Now imagine how the individual consumer would control or manage who has access to that data through the use of blockchain. This could put consumers in a position to negotiate with manufacturers and distributors (either individually or through consumer associations) pricing discounts in exchange for their personal consumption data.
The combination of blockchain and product-based sensors could enable Consumer Goods Manufacturers to develop detailed customer usage and consumption insights including:
How often does Jane Smith use the detergent?
Are there certain times and/or days of the week where Jane Smith is using the product?
How much does she use per load?
How much product does she have left?
When do you expect that she will need to refill or reorder?
Are there variations in how much she uses?
Blockchain holds the following ramifications for Big Data:
Access to granular, detailed transactional and consumption data around which to build detailed analytic (behavioral) profiles for individual suppliers, products and the sources of products and the product’s components (acreage, trees, plants, livestock, crops)

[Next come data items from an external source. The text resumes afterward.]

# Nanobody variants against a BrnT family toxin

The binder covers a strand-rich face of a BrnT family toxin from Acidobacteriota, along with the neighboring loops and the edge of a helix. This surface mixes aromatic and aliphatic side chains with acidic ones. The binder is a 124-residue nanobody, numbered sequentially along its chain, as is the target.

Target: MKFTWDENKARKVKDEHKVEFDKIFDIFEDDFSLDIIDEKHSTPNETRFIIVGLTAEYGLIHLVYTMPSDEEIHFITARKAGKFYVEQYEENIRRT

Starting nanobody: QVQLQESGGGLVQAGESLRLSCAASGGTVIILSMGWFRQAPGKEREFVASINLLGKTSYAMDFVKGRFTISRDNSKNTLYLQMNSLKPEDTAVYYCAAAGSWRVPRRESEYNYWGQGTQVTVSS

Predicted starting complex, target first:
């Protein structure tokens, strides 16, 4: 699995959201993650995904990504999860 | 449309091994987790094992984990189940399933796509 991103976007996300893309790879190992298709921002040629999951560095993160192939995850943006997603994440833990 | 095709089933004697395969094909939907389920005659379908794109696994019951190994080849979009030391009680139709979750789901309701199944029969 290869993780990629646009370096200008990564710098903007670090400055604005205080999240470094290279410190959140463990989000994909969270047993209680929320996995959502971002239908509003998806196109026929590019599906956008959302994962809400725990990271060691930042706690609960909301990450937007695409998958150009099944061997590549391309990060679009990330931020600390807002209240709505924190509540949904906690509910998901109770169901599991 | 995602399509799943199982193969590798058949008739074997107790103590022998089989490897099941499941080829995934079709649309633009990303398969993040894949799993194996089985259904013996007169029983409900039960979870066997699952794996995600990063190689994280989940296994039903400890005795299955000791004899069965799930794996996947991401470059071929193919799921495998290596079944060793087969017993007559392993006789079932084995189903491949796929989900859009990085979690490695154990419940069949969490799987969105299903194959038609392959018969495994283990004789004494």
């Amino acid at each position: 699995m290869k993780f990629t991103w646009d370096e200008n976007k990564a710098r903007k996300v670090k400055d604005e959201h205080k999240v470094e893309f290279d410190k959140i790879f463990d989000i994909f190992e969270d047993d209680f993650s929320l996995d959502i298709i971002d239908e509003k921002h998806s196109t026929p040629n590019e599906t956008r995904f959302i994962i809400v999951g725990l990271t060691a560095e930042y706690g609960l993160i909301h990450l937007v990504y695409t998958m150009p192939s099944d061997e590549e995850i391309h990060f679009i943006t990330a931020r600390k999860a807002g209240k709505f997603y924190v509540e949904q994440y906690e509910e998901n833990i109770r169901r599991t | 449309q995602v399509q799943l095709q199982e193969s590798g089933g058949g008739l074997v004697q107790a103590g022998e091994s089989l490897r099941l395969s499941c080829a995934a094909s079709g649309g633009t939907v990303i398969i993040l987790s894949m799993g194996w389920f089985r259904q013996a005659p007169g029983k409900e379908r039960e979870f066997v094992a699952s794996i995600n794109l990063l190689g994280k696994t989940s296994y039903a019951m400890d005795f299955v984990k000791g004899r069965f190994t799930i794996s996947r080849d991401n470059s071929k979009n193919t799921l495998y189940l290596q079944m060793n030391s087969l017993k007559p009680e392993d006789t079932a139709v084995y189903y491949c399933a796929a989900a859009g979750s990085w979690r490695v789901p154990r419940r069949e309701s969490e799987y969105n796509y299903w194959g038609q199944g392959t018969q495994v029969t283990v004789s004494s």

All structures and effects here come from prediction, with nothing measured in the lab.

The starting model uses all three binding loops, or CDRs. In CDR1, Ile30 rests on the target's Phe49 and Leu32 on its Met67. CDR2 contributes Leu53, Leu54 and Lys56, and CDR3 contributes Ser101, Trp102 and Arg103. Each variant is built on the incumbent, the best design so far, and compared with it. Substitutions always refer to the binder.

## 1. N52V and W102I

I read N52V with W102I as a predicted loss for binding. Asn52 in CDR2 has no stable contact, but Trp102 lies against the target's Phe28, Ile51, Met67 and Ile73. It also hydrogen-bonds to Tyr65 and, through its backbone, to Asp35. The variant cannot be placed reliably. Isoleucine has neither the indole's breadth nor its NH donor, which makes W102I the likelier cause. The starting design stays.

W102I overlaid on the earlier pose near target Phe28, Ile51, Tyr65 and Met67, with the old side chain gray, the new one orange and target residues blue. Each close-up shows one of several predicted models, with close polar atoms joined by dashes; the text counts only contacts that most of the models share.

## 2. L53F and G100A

Integrating detailed transactional and usage data from source through consumption
Analytics that address supply chain and consumption chain including waste, shrinkage, safety, tampering, laundering, fraud, theft, obsolesce and optimization
Access to the detailed consumer product usage and consumption data would explode the potential of big data to optimize key business processes, reduce regulatory and compliance risks, uncover new monetization opportunities, and create a more compelling consumer experience.